* Work item: The answer is the set of lines that include "binding", copied from the data below.

Records from a data source:
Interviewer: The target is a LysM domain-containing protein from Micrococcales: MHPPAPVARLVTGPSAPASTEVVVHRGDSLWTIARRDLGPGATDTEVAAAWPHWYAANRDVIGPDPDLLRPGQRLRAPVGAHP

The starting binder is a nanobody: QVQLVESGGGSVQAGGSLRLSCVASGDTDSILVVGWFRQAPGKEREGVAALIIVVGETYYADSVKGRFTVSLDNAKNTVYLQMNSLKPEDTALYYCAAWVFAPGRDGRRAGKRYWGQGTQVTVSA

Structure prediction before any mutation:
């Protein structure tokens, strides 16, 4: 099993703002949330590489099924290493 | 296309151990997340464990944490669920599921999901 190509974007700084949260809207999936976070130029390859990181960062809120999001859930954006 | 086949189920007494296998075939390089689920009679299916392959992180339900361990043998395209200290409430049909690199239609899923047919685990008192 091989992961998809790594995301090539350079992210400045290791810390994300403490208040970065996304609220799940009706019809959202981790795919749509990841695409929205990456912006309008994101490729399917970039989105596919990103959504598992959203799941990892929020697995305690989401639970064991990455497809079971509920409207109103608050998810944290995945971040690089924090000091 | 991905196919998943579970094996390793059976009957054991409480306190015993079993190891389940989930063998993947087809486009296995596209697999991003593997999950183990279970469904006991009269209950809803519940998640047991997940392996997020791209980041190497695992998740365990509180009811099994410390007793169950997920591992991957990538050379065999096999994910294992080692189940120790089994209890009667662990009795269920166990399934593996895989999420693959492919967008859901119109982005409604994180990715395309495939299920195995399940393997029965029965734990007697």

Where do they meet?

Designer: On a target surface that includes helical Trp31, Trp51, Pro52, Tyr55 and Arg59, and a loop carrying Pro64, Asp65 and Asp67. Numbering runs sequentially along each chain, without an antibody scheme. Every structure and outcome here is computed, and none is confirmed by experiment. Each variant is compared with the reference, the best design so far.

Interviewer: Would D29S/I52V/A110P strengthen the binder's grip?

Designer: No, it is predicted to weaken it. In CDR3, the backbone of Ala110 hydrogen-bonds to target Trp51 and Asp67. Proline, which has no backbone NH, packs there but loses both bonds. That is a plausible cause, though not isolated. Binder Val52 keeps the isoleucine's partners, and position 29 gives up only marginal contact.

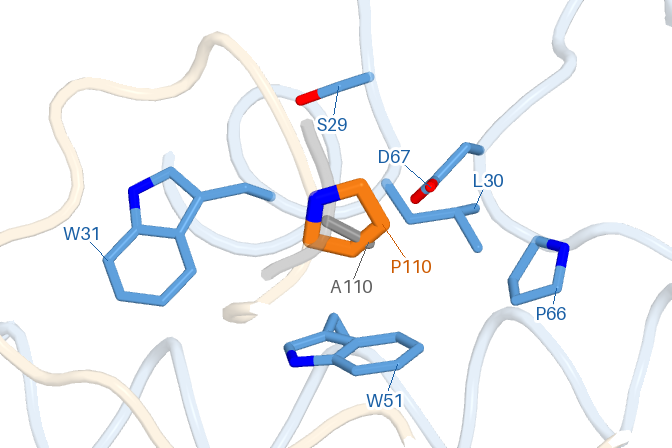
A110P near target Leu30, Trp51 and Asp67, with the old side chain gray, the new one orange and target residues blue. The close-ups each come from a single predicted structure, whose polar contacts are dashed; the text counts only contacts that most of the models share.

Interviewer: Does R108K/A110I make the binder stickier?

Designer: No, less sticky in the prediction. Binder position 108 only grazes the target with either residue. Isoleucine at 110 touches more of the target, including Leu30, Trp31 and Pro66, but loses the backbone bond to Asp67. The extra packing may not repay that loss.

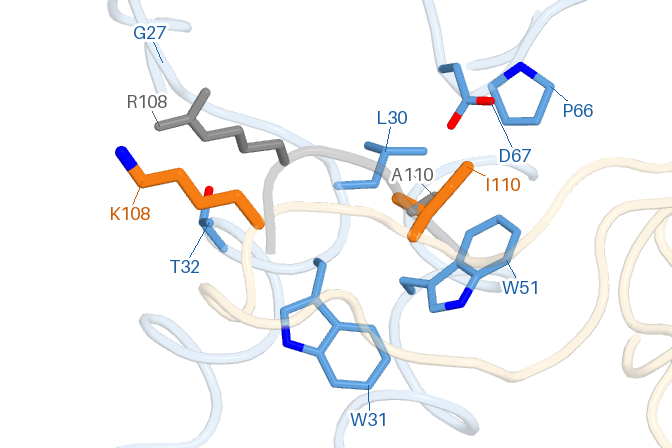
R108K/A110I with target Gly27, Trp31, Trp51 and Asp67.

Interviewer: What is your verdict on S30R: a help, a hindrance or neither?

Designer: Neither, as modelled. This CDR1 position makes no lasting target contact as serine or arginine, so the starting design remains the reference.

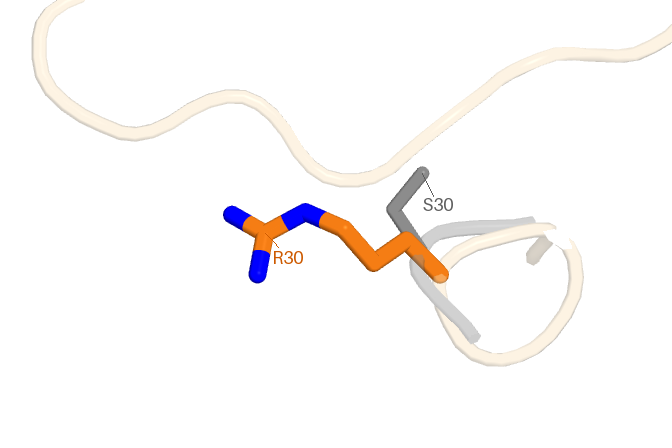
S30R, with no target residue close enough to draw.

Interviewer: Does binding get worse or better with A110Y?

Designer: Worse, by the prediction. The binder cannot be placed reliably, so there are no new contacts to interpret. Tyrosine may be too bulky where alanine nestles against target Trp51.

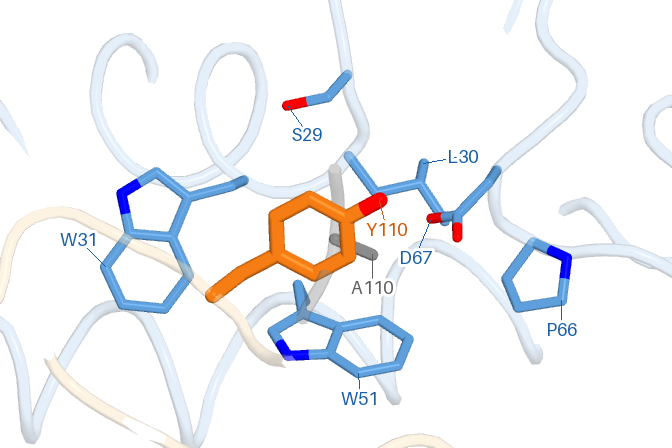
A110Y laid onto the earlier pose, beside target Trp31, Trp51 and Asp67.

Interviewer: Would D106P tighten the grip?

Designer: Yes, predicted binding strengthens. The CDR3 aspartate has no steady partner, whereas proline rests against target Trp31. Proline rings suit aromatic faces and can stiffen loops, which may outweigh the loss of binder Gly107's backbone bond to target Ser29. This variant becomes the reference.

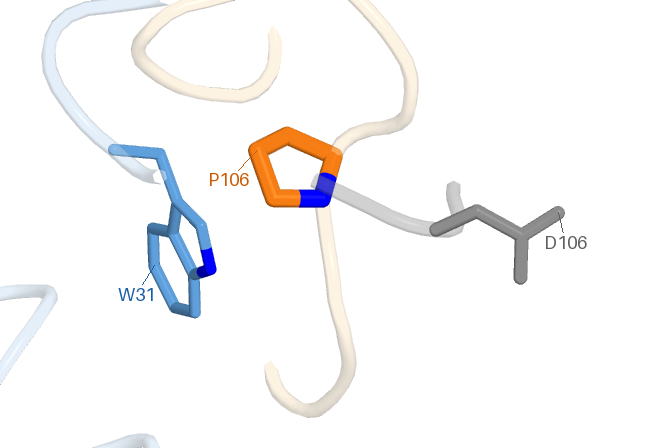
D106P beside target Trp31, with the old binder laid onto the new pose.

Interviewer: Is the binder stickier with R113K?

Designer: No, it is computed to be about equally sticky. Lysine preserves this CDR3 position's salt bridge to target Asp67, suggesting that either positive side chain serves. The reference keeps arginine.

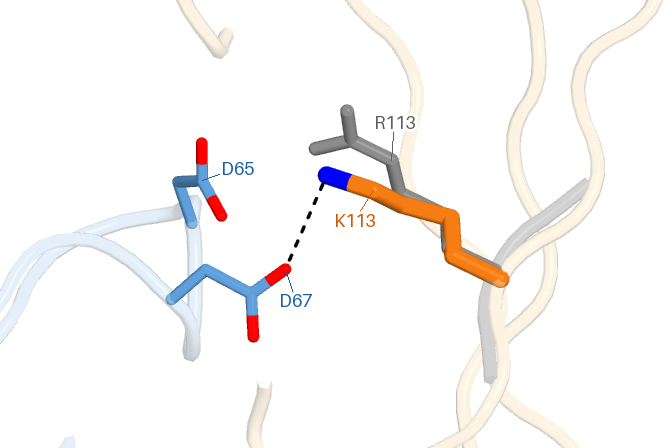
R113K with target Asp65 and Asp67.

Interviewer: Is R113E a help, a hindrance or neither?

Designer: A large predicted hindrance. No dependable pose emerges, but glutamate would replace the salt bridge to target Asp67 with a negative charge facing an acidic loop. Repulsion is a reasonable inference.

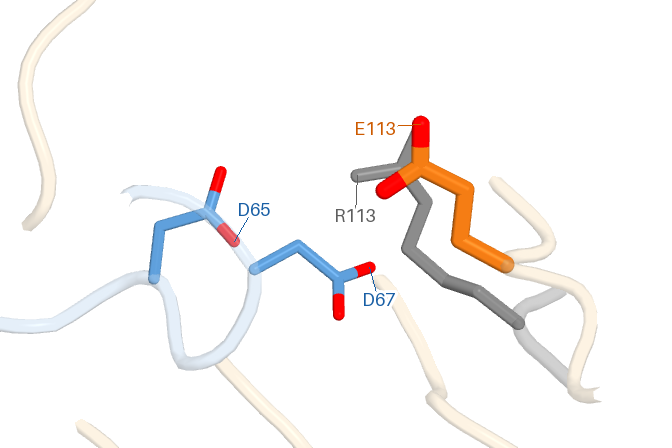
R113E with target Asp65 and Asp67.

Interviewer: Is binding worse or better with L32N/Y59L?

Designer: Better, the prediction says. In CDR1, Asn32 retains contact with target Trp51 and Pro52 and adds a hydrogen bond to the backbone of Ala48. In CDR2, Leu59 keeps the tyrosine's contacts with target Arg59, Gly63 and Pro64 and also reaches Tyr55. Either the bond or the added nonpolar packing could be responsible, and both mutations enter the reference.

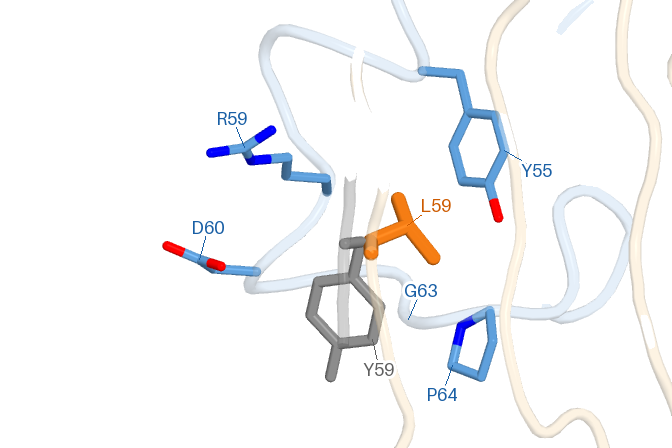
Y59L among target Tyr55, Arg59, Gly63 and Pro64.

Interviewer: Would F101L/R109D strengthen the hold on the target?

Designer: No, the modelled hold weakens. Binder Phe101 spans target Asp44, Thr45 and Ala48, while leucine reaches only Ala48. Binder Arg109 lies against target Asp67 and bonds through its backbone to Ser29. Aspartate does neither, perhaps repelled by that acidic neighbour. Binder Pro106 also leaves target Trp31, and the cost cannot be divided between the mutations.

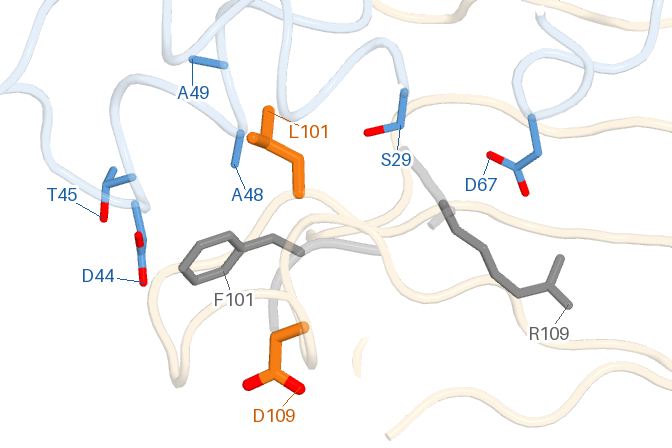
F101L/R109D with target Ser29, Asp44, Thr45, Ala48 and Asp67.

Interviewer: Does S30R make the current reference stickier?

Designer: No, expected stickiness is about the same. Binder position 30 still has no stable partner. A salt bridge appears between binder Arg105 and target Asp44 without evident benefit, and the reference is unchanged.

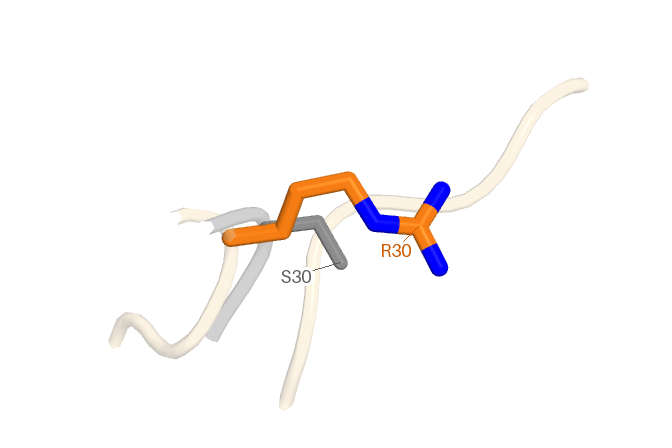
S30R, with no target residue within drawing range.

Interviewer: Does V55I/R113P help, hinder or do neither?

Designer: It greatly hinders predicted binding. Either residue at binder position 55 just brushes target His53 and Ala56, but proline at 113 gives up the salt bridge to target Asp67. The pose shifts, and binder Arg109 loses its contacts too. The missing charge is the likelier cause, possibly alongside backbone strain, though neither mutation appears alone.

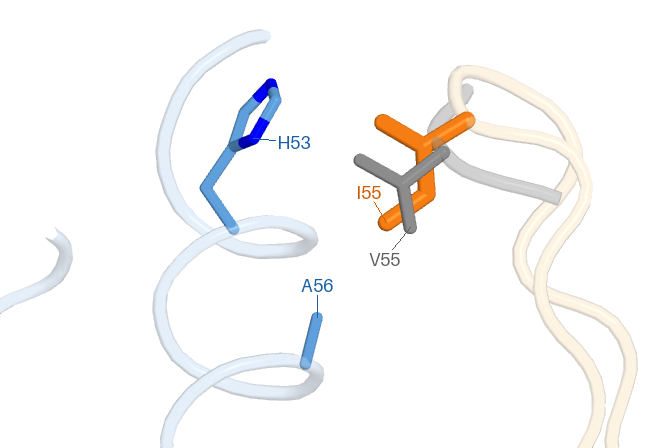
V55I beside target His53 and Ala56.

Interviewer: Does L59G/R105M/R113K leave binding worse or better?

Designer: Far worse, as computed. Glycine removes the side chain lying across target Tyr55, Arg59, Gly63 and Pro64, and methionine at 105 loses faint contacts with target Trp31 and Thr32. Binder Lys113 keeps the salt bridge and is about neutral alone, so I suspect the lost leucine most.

* Answer for the task:
Interviewer: Does binding get worse or better with A110Y?
Designer: Yes, predicted binding strengthens. The CDR3 aspartate has no steady partner, whereas proline rests against target Trp31. Proline rings suit aromatic faces and can stiffen loops, which may outweigh the loss of binder Gly107's backbone bond to target Ser29. This variant becomes the reference.
Interviewer: Is binding worse or better with L32N/Y59L?
Designer: It greatly hinders predicted binding. Either residue at binder position 55 just brushes target His53 and Ala56, but proline at 113 gives up the salt bridge to target Asp67. The pose shifts, and binder Arg109 loses its contacts too. The missing charge is the likelier cause, possibly alongside backbone strain, though neither mutation appears alone.
Interviewer: Does L59G/R105M/R113K leave binding worse or better?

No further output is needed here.